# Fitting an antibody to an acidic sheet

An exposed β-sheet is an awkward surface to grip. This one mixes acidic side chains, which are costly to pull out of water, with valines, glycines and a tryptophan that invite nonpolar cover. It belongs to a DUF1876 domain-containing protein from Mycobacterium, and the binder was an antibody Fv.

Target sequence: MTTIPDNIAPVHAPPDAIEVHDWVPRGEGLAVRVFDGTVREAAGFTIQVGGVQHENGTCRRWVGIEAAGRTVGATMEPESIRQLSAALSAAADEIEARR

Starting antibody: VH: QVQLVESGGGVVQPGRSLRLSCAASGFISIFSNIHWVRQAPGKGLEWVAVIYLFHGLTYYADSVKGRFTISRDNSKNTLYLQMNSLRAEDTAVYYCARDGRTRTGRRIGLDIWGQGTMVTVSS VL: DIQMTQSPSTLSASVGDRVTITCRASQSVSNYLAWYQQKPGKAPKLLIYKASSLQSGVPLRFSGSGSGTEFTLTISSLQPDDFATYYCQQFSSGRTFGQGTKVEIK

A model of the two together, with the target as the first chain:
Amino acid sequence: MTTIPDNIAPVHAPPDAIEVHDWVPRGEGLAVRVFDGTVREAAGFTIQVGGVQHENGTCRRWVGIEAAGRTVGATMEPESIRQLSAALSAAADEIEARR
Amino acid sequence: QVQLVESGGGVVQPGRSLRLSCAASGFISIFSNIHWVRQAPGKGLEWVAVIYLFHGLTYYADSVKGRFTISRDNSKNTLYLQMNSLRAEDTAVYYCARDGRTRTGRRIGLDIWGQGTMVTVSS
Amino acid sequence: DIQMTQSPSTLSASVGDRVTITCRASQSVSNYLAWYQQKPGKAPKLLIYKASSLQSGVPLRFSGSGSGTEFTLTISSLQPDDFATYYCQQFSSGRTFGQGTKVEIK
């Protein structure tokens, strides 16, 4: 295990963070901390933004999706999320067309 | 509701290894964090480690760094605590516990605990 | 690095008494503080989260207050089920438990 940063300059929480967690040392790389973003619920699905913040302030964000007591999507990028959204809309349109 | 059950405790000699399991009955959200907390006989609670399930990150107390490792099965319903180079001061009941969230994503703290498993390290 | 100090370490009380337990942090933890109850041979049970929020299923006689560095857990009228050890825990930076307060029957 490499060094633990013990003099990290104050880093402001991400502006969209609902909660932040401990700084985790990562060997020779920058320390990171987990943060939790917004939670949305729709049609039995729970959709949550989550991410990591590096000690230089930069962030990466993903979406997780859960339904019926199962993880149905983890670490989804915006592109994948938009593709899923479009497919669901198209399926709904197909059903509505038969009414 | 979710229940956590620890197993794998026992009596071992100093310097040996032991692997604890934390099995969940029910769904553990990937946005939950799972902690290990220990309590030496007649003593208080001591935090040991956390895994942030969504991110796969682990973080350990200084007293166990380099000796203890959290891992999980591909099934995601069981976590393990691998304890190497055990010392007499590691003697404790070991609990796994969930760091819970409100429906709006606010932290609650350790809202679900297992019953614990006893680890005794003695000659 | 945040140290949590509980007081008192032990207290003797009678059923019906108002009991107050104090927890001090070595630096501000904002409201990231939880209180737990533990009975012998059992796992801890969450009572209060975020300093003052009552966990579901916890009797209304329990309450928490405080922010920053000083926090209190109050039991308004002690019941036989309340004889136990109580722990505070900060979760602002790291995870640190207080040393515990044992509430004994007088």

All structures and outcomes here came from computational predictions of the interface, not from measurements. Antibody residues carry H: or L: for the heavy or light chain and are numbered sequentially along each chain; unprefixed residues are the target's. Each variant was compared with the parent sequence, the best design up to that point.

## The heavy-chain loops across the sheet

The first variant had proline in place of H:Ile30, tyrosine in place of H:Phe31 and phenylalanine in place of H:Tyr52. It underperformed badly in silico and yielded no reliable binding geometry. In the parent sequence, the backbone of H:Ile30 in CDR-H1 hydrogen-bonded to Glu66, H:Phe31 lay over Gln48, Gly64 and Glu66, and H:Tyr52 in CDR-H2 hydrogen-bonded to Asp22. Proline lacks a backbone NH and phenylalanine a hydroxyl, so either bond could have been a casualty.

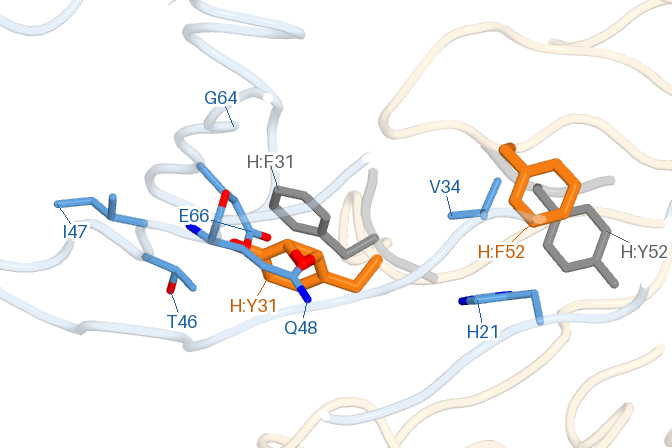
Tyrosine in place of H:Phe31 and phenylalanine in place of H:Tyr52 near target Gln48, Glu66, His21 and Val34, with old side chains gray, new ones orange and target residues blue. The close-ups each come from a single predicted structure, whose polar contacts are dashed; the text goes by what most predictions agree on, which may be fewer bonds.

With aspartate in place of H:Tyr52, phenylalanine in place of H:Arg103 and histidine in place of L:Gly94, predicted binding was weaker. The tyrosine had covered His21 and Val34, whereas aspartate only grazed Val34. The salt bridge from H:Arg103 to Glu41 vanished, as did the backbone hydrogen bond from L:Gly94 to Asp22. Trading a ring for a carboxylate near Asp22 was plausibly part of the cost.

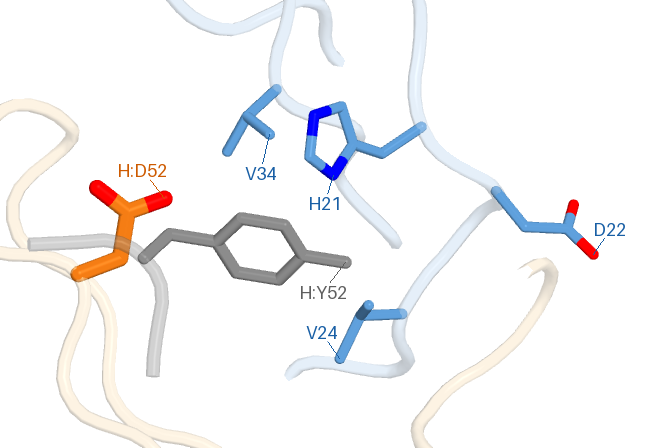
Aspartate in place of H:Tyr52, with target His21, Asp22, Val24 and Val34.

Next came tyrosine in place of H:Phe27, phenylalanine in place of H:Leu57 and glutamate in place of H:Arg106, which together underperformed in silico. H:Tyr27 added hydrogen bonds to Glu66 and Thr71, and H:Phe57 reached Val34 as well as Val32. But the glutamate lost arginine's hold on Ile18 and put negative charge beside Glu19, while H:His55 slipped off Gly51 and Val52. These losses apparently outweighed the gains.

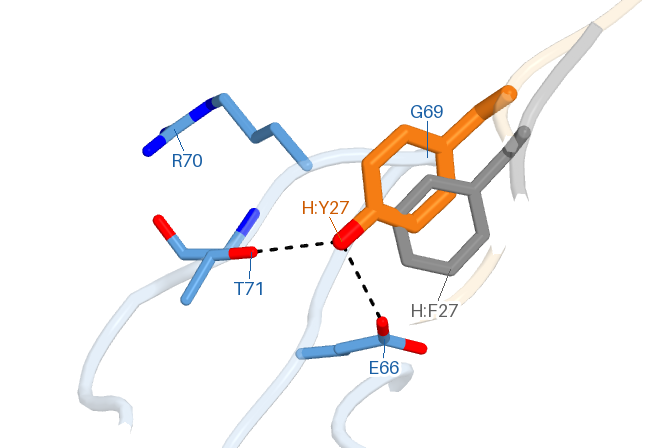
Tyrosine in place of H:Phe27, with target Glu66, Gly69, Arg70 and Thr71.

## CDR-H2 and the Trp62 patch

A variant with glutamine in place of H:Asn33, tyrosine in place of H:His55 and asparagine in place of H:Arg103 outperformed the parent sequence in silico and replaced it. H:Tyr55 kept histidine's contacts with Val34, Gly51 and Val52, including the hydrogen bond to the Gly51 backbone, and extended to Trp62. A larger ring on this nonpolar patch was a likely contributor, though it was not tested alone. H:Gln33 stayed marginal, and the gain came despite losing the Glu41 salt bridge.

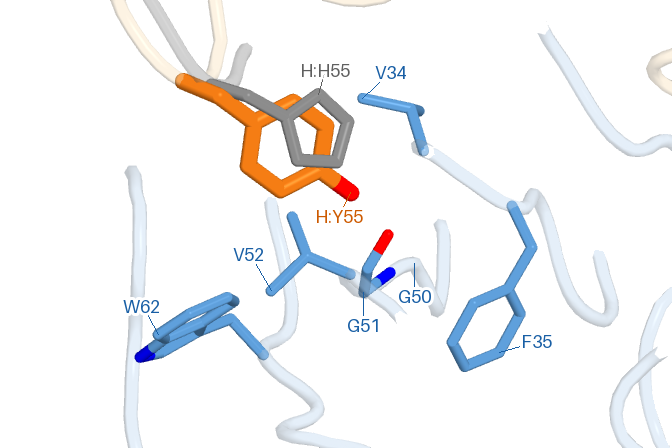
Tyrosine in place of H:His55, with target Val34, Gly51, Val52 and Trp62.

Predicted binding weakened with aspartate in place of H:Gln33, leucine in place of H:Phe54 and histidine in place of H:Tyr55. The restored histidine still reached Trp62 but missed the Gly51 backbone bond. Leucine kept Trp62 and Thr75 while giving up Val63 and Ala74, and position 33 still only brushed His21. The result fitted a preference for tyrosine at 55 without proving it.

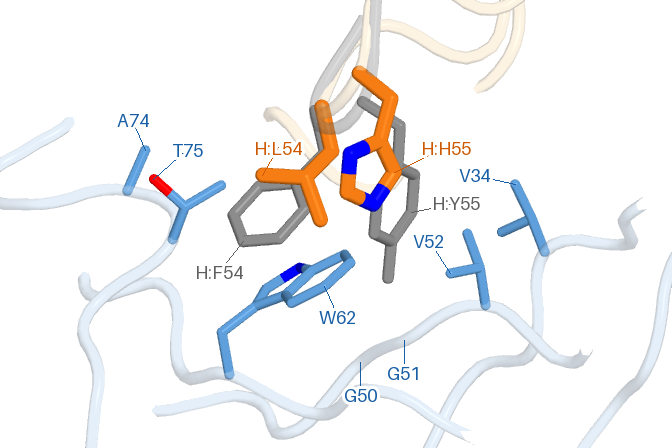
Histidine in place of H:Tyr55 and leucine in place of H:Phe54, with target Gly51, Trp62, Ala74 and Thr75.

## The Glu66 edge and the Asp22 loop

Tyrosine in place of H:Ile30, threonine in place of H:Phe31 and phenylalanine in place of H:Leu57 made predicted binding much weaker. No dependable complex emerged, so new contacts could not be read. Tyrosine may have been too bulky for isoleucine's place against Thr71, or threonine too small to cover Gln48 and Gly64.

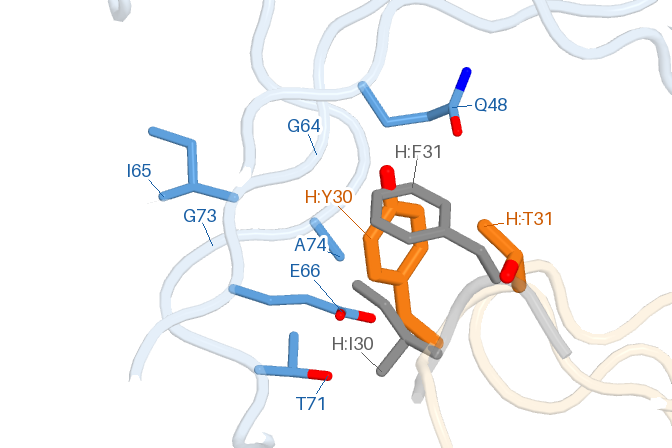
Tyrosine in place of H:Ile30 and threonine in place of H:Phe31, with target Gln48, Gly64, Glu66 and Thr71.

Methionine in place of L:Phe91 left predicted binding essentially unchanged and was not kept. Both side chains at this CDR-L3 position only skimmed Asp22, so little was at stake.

____

Task instructions:
Every line above from the line with "All structures and" to the line with "## The heavy-chain loops across the sheet" is wanted, ends included; write them out exactly and add no other line.

Response to the exercise:
All structures and outcomes here came from computational predictions of the interface, not from measurements. Antibody residues carry H: or L: for the heavy or light chain and are numbered sequentially along each chain; unprefixed residues are the target's. Each variant was compared with the parent sequence, the best design up to that point.

## The heavy-chain loops across the sheet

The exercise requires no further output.